Al fin ocurría algo interesante. ¡Era tan divertido! Al principio, la gente tenía ganas de hablar todo el tiempo, de crear, de escribir, de sonreír, de pensar en cómo iban a cambiar sus vidas a partir de ahora. El planeta respiró y los animales salieron sin miedo, los mares estaban limpios y no había atascos. 

Sin embargo, todo fue cambiando con el paso del tiempo. Las personas se volvieron hurañas, empezaron a quejarse, hablaban de dictaduras y de libertad. Gumersindo tuvo la impresión de que la ignorancia iba creciendo a su alrededor a la velocidad del rayo. 

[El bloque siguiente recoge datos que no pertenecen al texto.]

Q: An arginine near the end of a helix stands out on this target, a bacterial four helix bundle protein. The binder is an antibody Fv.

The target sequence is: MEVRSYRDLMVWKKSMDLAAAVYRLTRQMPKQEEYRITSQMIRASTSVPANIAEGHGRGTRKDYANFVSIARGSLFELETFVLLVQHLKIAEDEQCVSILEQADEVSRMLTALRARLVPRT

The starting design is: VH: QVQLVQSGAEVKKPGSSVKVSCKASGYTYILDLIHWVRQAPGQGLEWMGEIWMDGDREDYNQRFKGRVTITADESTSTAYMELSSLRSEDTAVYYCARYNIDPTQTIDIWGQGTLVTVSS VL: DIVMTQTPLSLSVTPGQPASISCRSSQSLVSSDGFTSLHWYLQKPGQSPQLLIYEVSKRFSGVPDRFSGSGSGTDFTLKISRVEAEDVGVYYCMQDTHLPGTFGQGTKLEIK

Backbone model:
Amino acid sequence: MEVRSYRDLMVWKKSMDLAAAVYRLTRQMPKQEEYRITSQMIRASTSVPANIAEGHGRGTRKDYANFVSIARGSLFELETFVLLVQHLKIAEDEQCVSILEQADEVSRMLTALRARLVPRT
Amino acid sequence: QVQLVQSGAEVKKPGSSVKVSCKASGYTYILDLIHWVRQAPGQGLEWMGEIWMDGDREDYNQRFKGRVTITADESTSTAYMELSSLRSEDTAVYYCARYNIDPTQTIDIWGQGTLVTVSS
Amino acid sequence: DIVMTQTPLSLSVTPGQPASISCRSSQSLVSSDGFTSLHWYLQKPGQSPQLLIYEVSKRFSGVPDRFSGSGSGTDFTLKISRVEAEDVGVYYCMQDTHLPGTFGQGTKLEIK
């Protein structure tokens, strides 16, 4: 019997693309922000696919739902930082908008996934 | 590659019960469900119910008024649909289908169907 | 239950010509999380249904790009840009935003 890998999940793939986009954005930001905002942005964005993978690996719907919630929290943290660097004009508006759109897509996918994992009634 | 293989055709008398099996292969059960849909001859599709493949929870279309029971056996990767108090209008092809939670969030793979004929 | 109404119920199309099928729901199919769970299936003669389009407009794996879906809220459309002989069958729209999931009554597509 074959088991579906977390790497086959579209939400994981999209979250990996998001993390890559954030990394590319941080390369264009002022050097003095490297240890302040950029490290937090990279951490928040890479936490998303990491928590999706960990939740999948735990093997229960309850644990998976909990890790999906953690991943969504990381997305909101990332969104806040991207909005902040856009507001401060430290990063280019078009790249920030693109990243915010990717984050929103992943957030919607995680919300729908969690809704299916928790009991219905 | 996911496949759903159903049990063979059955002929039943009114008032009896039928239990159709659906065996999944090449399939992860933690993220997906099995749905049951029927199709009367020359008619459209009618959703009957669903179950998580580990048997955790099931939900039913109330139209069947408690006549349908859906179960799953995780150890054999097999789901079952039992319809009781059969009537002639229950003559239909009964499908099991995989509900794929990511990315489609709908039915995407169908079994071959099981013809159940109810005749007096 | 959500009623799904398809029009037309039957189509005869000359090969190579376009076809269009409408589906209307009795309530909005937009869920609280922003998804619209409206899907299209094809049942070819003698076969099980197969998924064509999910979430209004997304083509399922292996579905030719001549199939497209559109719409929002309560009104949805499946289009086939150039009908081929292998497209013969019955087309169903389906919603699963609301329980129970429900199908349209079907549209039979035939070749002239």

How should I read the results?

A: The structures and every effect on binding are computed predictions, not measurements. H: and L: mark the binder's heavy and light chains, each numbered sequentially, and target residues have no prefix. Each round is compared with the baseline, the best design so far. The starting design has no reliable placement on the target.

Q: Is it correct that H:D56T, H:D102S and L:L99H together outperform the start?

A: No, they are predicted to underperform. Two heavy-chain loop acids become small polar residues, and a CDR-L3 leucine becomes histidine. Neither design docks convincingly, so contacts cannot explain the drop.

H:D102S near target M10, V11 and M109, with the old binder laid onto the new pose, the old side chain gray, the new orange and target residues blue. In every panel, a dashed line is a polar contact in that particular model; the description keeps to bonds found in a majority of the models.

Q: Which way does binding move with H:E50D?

Cuando toda su familia se contagió, sonrió para sí. Él también lo tenía, pero se encontraba mejor que los demás, así que era el encargado de hacer la compra y pasear al perro. Total, nadie reparaba en ese muchacho regordete con cara de pánfilo.

Vio entonces otra película en la que había que pulsar un botón para resetear a la humanidad, y se le antojó la solución perfecta. Sus quince años no le habían proporcionado la experiencia de la vida de la que tanto hablaban los demás, pero tenía la suficiente para darse cuenta de que la gente de este mundo no valía la pena. 

Y pensaba en ese botón mágico, ensimismado, cada vez que tocaba las puertas del barrio sin guantes y tosía en las cestas de la compra. «Ojalá ese supuesto Dios le dé al botón, nos ahorraría todo este bochorno». Entornó los ojos y sonrió de lado.


Panel de metal con un botón y, sobre éste, la inscripción «Press to reset».